The DNA products we synthesize are usually white powder or look transparent. As the products may easily detach from the tube bottom and be absorbed to the centrifugal tube wall or tube cap, you are recommended to centrifugalize the products, and then open the cap carefully and add water to dissolve them, in order to prevent the samples influencing your experiment.
a. Before opening the cap, centrifugalize the products to collect them at the tube bottom in order to avoid loss, and then open the tube cap carefully;
b. Add appropriate amount of ddH2O (PH>6.0) or TE buffer (PH 7.5-8.0 ) to dilute it to the wanted concentration;
c. Cover the cap and fully shake up and down by hands for 5~10 minutes or shake in the shaker for about 1 minutes;
d. Centrifugalize and collect into the tube bottom.

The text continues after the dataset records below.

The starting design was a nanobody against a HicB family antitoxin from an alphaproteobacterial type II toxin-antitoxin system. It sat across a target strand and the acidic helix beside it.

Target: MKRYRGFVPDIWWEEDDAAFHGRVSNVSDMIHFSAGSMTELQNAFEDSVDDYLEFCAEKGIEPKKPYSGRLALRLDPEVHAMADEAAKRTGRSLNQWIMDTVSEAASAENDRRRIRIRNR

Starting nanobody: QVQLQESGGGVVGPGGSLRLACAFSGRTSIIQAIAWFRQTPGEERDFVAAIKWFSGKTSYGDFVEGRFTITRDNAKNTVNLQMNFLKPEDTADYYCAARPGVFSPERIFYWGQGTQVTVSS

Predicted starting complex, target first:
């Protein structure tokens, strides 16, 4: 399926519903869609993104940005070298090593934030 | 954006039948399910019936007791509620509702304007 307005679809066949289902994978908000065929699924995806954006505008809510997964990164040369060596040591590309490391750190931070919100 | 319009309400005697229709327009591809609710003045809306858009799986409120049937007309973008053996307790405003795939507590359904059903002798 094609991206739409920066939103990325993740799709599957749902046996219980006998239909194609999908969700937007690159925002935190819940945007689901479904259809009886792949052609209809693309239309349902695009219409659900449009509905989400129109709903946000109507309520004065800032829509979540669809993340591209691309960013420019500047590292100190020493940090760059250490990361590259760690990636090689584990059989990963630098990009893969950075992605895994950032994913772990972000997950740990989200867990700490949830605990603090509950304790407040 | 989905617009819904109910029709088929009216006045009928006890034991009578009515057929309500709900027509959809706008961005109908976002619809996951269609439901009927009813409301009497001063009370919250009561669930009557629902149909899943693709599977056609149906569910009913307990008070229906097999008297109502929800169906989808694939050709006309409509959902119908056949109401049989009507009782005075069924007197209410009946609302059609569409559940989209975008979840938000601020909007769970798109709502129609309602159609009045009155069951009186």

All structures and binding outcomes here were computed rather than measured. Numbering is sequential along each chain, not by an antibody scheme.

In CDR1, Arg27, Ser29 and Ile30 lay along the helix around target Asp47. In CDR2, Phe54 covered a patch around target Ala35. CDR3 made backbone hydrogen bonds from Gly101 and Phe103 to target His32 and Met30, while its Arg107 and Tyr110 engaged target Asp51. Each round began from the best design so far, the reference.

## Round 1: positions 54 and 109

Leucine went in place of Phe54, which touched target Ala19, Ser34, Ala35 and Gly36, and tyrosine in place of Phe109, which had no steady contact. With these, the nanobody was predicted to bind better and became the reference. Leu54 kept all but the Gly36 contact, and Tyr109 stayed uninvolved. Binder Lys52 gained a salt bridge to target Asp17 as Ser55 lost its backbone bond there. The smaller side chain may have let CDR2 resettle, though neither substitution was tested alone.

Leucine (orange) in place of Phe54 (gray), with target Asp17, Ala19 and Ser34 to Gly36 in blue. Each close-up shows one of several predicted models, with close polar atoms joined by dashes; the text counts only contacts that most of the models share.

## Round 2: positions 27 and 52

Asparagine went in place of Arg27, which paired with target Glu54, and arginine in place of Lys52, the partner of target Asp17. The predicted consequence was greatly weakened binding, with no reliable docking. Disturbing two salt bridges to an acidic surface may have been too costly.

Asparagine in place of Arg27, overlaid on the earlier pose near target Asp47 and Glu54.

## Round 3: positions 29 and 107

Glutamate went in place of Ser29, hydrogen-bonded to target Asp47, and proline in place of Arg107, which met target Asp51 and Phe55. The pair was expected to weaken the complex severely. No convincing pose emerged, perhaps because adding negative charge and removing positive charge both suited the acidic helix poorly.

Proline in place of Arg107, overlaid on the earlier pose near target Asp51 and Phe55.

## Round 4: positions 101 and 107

Frozen and dry DNA is stable and can be preserved for several years under the temperature of -20 ℃, or for about 6 months under the temperature of 4 ℃. Diluted oilgo can be preserved for about 1 years under -20 ℃, or about 1 month under 4 ℃. But note to avoid repeated freezing and thawing. In addition, acidic water solution will cause degradation of the DNA products.
Method to calculate the oligo dilution concentration Basic parameters and calculation formula
MW(molecular weight)=(A bases x 313.21)+(G bases x329.21)+(C bases x289.18)+(T bases x304.2)+(Mixed bases x324.5)+(I bases x314.19)+(U bases x290.17)-61.96 Mixed =mixed bases; I = 2' deoxyuridine; U = 2' deoxyuridine
Code for the mixed bases:
R=(A/g), M=(A/C), W=(A/T), S=(C/g), Y=(C/T), K=(g/T), H=(A/T/C), B=(g/T/C), D=(g/A/T), V=(A/C/g), N=(A/C/g/T)
Oligo DNA of 1 OD is about 33 μ g.
For any quality problem of the synthesis, after discussion and confirmation, we shall provide coupling service for you again for free.